═════ RECORDS PROVIDED
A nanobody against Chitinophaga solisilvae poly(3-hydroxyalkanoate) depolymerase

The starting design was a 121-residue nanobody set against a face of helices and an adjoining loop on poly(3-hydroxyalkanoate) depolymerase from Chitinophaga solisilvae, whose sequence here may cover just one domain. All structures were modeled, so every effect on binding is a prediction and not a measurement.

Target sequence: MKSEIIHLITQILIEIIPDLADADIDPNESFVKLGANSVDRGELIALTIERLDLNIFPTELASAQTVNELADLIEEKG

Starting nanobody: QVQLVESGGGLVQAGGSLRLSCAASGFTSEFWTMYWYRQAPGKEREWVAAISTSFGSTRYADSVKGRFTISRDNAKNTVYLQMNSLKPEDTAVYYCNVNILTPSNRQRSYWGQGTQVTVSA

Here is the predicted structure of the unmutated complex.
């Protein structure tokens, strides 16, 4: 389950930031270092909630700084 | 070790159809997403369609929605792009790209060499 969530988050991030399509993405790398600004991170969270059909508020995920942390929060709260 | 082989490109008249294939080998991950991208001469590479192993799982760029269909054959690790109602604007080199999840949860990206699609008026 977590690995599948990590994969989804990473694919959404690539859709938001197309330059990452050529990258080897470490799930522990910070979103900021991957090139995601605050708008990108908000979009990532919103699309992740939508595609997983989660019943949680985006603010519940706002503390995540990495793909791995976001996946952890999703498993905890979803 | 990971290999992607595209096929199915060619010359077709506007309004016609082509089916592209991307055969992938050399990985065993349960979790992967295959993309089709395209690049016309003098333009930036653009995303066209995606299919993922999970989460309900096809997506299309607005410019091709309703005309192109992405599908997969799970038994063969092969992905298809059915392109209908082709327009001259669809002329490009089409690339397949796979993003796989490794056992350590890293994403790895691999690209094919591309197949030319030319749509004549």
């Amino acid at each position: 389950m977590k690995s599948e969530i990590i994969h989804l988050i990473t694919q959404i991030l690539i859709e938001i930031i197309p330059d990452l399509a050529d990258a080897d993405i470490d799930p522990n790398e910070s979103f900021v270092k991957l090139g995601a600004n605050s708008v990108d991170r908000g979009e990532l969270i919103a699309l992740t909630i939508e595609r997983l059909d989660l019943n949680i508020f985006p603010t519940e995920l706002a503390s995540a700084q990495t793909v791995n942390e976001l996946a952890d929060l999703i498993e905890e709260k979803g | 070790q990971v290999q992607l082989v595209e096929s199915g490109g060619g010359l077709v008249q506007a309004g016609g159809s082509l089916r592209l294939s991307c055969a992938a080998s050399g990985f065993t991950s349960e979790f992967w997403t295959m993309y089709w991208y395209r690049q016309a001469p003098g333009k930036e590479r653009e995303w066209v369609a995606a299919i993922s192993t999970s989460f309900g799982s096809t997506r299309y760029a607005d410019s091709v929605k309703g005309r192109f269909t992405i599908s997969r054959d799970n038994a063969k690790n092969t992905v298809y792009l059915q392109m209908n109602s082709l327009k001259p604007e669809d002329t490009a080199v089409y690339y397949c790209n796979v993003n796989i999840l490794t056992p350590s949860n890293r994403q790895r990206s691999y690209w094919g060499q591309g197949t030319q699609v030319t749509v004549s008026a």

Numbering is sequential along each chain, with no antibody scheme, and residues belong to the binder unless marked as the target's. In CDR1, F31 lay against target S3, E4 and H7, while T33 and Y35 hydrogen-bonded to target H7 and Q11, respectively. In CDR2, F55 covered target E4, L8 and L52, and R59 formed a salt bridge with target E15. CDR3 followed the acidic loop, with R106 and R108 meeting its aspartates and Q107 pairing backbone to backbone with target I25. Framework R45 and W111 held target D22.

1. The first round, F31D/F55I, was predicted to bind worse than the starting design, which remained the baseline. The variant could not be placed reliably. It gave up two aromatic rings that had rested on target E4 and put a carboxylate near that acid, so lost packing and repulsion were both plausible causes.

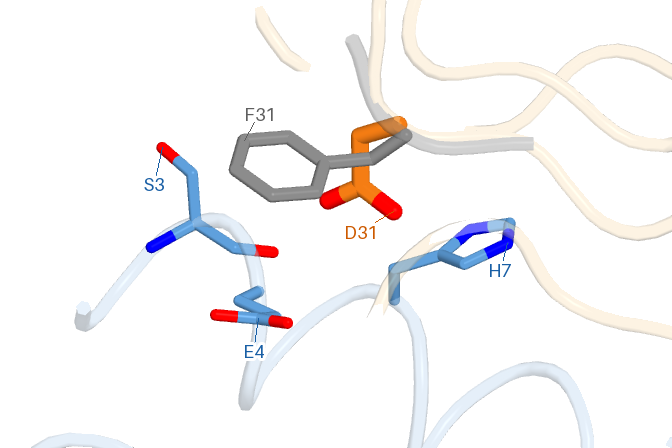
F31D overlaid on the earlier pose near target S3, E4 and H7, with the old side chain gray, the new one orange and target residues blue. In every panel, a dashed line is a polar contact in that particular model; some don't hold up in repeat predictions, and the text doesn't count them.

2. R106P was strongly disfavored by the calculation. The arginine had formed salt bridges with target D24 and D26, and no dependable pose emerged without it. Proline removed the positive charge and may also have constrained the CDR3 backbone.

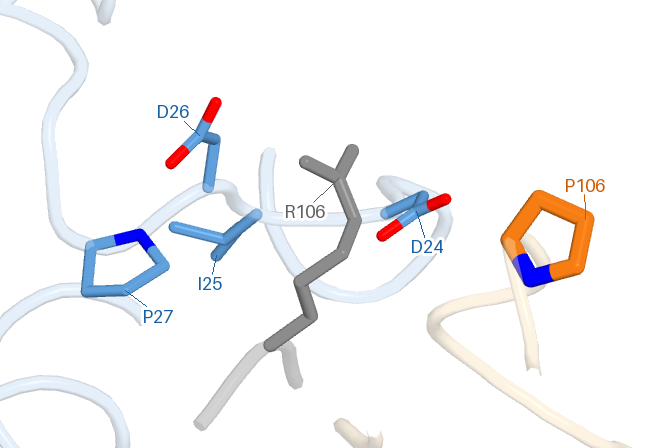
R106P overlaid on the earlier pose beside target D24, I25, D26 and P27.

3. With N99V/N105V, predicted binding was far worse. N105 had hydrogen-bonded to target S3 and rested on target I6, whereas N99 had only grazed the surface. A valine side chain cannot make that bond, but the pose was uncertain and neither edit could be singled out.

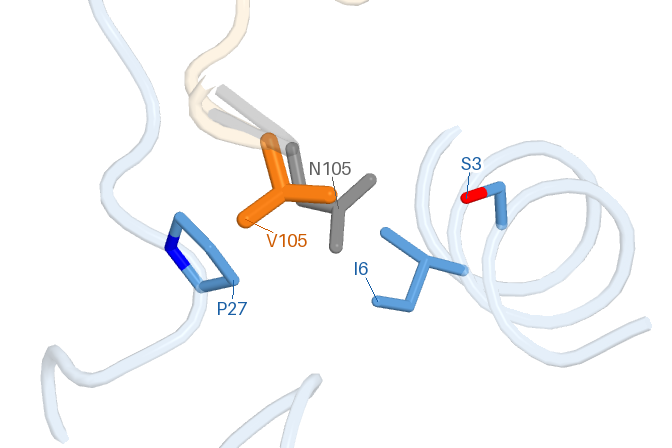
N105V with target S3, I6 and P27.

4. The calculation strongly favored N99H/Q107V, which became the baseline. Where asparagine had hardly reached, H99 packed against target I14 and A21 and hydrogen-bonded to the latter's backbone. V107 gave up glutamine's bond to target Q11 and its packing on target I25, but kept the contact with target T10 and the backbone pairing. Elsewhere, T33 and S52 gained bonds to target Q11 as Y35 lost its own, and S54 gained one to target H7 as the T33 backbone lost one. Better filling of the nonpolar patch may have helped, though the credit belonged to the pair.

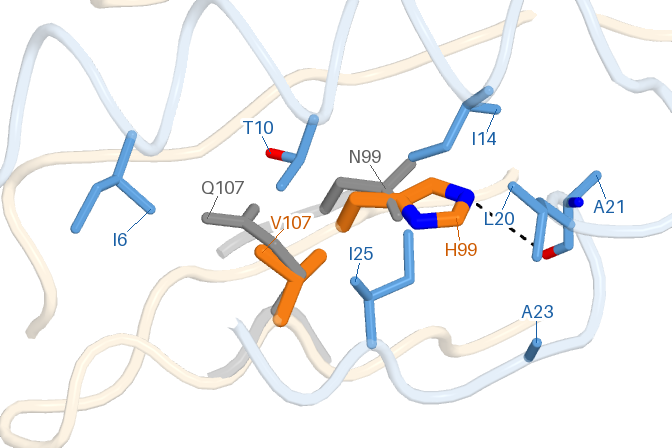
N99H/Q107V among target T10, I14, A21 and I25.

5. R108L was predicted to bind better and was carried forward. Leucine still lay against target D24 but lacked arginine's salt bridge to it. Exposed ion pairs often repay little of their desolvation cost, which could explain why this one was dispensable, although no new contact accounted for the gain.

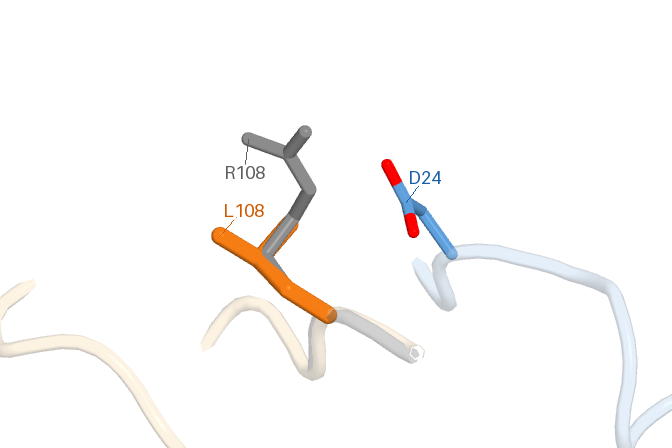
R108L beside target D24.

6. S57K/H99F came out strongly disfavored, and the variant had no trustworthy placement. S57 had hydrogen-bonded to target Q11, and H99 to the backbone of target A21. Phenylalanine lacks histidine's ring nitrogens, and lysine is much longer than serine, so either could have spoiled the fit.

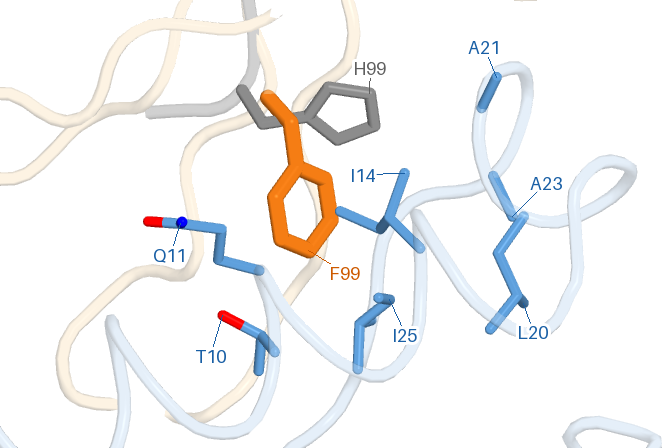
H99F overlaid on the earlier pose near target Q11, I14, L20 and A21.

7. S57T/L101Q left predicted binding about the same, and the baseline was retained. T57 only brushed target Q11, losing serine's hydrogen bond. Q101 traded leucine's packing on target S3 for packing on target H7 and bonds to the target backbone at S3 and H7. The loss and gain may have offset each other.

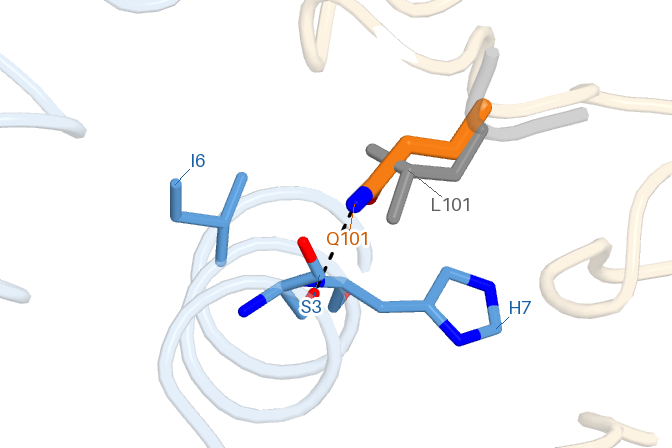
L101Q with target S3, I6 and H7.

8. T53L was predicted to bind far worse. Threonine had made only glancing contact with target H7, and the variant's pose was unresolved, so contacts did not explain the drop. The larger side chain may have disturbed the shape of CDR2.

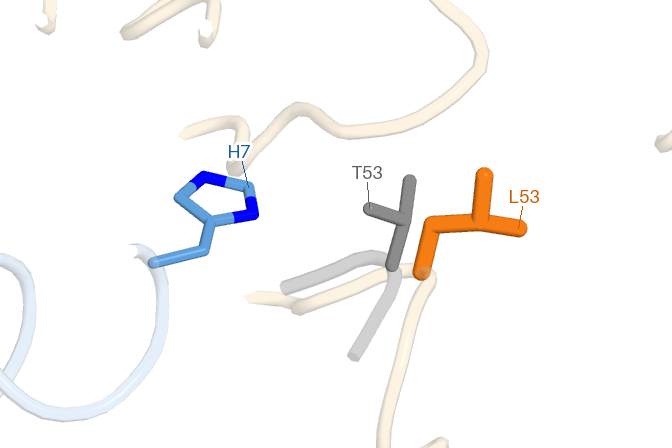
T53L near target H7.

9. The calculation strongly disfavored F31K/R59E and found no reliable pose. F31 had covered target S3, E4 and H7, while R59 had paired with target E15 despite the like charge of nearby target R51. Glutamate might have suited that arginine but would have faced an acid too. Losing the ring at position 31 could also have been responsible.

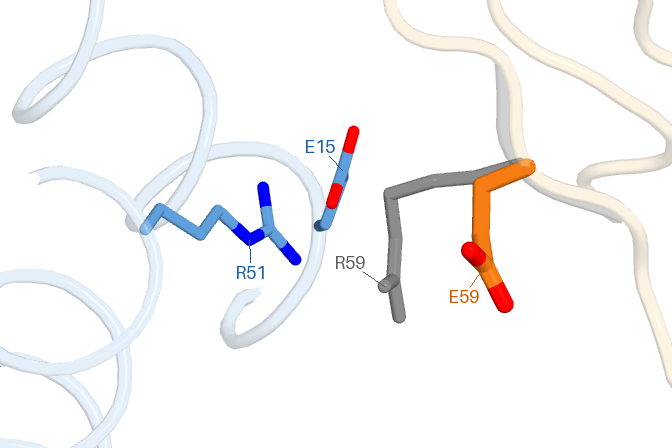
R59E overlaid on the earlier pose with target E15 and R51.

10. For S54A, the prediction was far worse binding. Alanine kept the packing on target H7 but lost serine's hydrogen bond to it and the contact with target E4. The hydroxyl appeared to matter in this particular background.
══════════
WHAT THE EXERCISE ASKS: Write out, word for word, the line containing "R59E overlaid on" and all the lines after it in the entries above, and nothing more.

RESPONSE:
R59E overlaid on the earlier pose with target E15 and R51.

10. For S54A, the prediction was far worse binding. Alanine kept the packing on target H7 but lost serine's hydrogen bond to it and the contact with target E4. The hydroxyl appeared to matter in this particular background.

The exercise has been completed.